Photographer: Tomohiro Ohsumi/Bloomberg

The World's Biggest Stock Rally Loses Steam

Updated on
  • Evergrande shares have declined 20% since July 27 record
  • Sunac, Country Garden also drop as analysts expect more curbs

It had to end sooner or later. After an almost 400 percent surge this year through late July that led an unprecedented rally among Chinese developers, China Evergrande Group shares are now leading the way down.

Evergrande, the top performing stock in the MSCI All-Country World Index in the 12 months through a July 27 record, slumped 20 percent since then to rank among the top decliners. Evergrande and other high-flying developers have fallen from records in the past week as investors are betting that a tightening campaign by leaders to cool home prices will hurt sales in the second half.

Sunac China Holdings Ltd. shares have fallen 7.5 percent since July 27, and Country Garden Holdings Co. dropped 3.6 percent. Still, the declines are minuscule compared with the immense gains notched amid red-hot demand for property in China. Sunac shares rose 4 percent on Tuesday, bringing its gains over the past year to 250 percent, and Country Garden advanced 2.5 percent for an almost 200 percent increase over the past year. Evergrande shares rose 4 percent in Hong Kong trading.

“Worries about the tightening measures are hurting the overall sentiment on the sector,” Toni Ho, analyst at Rhb Osk Securities Hong Kong Ltd., said in an interview. “Companies like Country Garden and Evergrande are leading the declines” in part because investors are selling developers with high levels of debt, Ho said.
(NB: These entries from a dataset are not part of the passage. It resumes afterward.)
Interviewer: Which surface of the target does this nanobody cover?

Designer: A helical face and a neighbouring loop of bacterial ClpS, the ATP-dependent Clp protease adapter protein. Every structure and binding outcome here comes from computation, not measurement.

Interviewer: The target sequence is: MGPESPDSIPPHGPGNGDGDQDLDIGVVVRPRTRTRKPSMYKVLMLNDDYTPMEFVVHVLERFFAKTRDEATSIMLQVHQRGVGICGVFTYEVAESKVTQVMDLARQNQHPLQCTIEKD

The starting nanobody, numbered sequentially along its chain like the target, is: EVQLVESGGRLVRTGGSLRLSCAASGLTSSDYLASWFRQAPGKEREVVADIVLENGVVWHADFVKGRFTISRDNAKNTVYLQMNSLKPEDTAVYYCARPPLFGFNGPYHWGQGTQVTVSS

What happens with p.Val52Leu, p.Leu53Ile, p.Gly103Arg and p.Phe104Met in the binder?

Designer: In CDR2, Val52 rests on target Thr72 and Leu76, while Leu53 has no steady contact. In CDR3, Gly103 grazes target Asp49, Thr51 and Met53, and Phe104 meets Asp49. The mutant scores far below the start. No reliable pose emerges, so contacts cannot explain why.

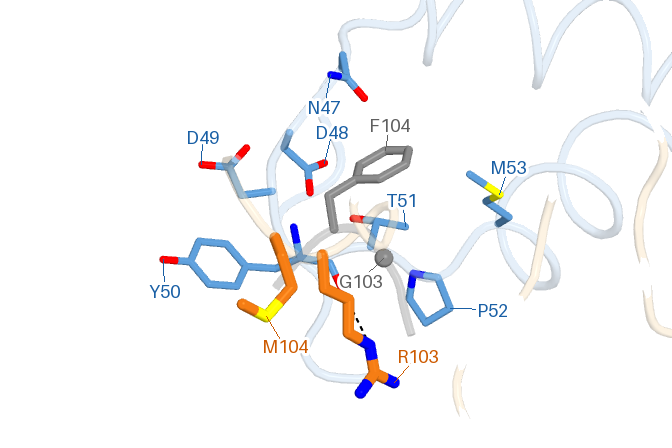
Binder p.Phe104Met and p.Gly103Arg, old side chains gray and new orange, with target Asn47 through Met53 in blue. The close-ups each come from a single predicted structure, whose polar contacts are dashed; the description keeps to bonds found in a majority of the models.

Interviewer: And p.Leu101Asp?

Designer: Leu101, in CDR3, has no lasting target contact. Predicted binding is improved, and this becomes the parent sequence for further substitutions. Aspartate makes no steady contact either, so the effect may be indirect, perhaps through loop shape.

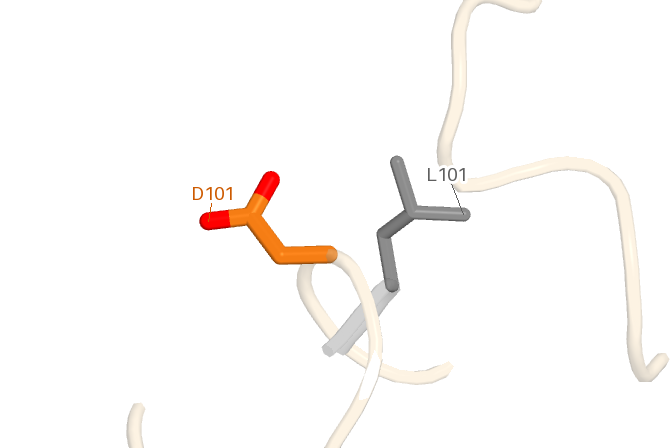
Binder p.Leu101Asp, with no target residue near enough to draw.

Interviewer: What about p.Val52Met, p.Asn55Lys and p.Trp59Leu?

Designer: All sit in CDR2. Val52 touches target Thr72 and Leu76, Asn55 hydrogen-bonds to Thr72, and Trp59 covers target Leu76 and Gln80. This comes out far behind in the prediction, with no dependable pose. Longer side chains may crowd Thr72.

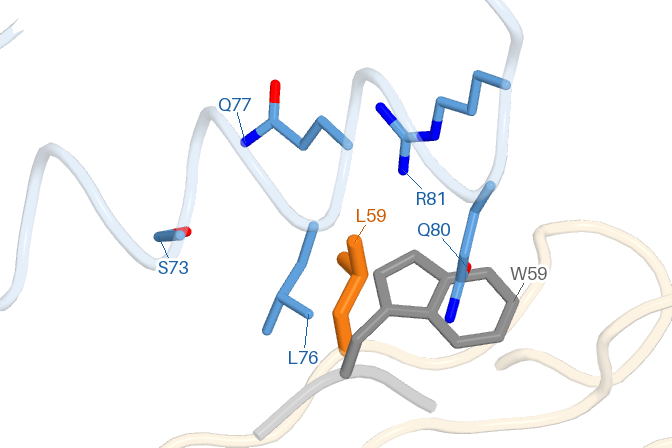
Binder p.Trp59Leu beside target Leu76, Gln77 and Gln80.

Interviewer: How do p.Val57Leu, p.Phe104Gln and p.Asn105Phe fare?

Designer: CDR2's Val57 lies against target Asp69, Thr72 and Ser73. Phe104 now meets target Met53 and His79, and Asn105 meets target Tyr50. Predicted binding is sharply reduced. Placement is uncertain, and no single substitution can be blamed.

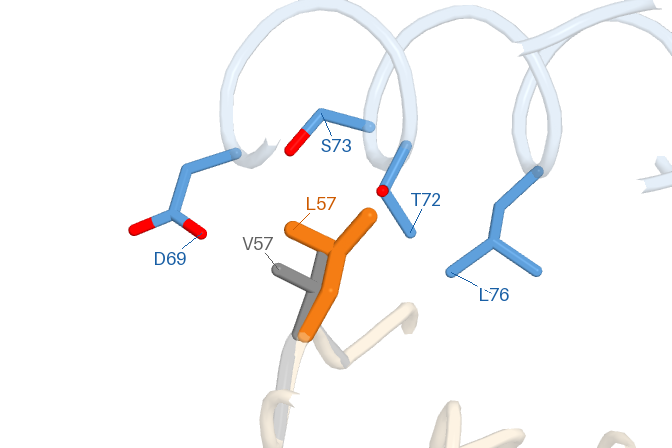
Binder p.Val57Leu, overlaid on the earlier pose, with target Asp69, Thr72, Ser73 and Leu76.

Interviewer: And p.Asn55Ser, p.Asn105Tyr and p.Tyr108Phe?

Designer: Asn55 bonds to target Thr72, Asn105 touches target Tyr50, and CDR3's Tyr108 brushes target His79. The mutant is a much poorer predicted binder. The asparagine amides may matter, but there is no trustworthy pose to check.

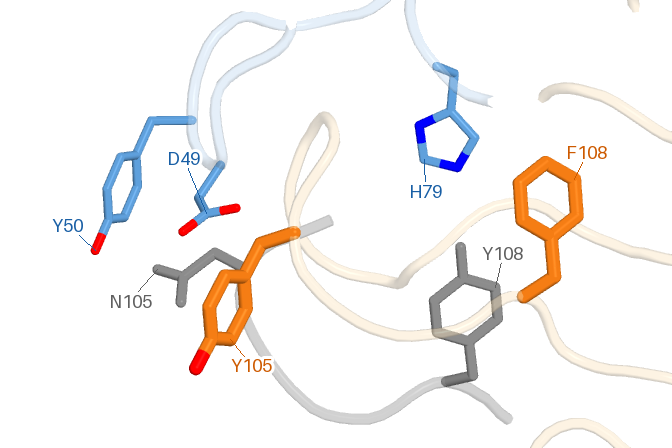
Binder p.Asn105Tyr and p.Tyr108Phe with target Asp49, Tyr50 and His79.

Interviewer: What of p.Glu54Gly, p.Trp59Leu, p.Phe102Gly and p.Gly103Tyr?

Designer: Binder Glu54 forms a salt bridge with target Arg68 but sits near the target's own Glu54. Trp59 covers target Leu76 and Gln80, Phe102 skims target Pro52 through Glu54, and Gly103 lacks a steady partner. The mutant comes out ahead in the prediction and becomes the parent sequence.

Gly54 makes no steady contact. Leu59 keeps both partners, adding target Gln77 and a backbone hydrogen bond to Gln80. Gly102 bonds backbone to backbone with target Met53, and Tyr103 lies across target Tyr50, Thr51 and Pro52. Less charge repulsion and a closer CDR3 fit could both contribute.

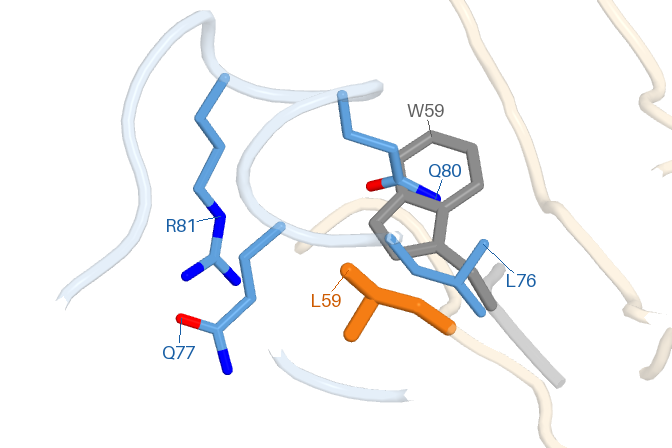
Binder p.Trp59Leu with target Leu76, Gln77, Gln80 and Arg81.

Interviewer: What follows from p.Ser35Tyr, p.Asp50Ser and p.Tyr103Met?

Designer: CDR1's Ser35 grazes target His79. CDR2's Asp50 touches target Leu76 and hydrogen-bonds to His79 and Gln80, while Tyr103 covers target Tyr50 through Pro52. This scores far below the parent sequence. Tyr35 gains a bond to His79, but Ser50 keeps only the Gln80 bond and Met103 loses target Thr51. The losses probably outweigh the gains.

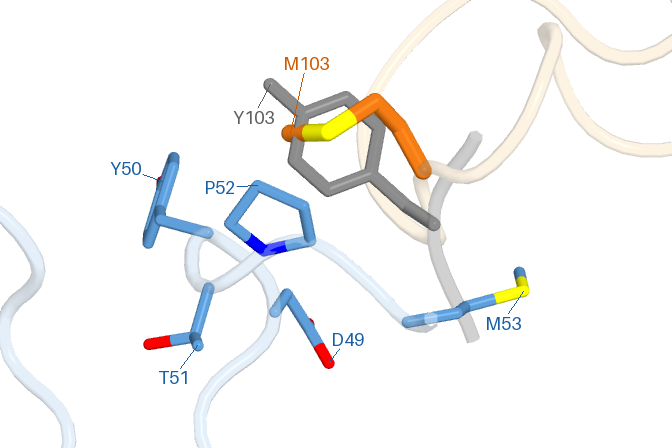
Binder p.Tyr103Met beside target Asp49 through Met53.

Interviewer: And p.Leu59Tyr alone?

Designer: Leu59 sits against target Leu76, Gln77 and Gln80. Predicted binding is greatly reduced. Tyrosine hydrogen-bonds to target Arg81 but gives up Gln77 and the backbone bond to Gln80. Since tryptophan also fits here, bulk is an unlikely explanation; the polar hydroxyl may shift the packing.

Evergrande became a target for short sellers after an acquisition spree that turned it into China’s most indebted developer. Sunac has since emerged on track to wrest that title from Evergrande, after a $6.5 billion deal to buy theme parks from Dalian Wanda Group Co.

Evergrande’s share rally was helped by a series of stock buybacks earlier in the year and also got a boost from purchases by Chinese Estates Holdings Ltd., the company controlled by Hong Kong billionaire Joseph Lau and his family. Chinese Estates bought Evergrande shares worth $1 billion since April, according to filings.
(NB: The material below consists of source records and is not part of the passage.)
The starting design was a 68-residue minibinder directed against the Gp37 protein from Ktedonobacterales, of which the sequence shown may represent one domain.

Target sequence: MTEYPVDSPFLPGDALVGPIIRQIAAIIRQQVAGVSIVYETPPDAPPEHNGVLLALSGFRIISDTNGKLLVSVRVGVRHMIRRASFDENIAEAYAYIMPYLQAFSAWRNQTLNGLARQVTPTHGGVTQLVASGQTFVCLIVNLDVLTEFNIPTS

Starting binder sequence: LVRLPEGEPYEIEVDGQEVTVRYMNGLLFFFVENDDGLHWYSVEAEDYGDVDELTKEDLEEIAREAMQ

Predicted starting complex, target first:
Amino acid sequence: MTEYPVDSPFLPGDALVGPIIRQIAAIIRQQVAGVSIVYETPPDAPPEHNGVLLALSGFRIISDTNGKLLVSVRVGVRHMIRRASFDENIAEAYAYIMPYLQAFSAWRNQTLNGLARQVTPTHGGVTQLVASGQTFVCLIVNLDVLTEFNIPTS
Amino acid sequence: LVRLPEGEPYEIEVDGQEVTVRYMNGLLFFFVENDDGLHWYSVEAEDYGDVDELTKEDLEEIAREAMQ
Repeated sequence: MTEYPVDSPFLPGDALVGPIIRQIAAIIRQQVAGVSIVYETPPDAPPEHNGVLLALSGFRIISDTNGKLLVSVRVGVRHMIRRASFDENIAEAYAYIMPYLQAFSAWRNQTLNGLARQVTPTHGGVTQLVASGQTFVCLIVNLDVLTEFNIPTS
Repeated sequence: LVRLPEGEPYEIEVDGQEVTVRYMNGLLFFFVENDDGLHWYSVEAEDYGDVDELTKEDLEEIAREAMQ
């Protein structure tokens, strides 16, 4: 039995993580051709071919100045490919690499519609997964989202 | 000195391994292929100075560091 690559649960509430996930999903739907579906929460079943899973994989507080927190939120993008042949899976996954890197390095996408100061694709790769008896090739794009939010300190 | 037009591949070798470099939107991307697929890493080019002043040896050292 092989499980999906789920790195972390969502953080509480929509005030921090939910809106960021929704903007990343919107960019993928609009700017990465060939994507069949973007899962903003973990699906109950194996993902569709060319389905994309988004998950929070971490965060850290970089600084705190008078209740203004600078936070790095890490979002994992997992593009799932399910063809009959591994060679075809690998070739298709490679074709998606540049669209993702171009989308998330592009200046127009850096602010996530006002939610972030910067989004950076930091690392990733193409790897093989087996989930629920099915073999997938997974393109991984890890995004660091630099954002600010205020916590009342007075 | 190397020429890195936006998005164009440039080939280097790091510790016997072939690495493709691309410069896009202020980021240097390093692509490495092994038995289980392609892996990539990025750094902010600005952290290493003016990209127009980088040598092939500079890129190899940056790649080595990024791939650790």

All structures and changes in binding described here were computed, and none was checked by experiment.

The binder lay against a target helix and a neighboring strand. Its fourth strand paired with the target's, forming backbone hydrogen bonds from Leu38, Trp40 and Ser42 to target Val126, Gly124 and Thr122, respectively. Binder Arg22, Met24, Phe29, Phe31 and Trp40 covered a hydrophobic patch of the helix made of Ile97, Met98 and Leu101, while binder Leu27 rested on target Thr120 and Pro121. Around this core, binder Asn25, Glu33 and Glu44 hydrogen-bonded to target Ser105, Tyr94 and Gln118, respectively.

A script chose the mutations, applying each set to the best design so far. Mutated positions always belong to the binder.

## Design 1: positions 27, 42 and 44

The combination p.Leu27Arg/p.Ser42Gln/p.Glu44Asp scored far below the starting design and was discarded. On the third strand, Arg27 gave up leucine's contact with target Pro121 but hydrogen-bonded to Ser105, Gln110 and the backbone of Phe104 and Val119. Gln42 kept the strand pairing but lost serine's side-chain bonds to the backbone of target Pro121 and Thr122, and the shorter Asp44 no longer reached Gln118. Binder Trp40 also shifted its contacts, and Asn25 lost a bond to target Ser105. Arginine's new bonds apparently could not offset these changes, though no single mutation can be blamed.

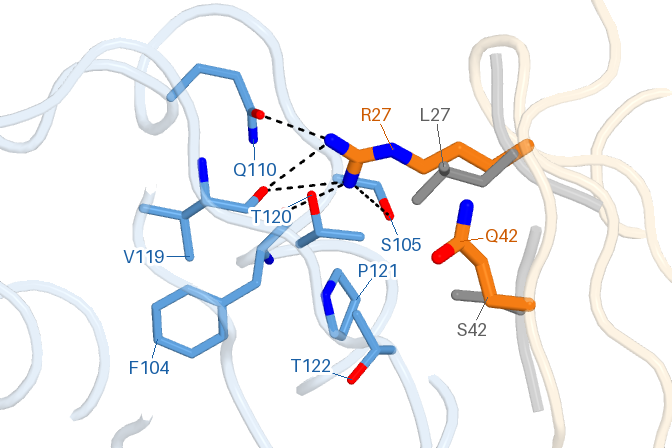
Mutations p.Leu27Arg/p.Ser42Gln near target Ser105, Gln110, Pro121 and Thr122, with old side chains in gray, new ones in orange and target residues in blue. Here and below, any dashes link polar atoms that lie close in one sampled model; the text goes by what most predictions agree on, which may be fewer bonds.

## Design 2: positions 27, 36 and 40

A gauge tracking Chinese developers gained 73 percent through July 27 this year, before paring some gains. It is still outperforming the broader market, with a 67 percent gain this year, more than double the return of the Hang Seng Index.

“It’s reasonable for investors to cash in and stand by the sidelines for now,” Raymond Cheng, a Hong Kong-based analyst at CIMB Securities Ltd. said in an interview. “Further upside would be rather limited, given year-to-date share price gains have been around 100 percent for some of the developers.”

The rally has been stoked by rising home prices in many Chinese cities amid soaring demand. That’s prompted China’s leaders to impose home buying restrictions as they seek to snuff out asset bubbles and contain risks ahead of a party reshuffle later this year. Restrictions in bigger cities are spurring buying in smaller ones and sales jumped in June even as mortgage rates climbed, signaling that more restrictions may be required to cool investor ardor.

“The developer share rally will wane into the second half as China will likely continue to tighten market liquidity and roll out more control measures, hurting property sales growth,” Katrina Fu, a Hong Kong-based analyst with Sanford C. Bernstein, said by phone.

Developers such as China Vanke Co. and China Overseas Land & Investment Ltd., whose shares have trailed those of rivals such as Evergrande, will likely lead gains in the second half, she said.

“We’ll see greater divergence among developers going forward, with quality names and laggards in the earlier rebound likely outperforming peers.”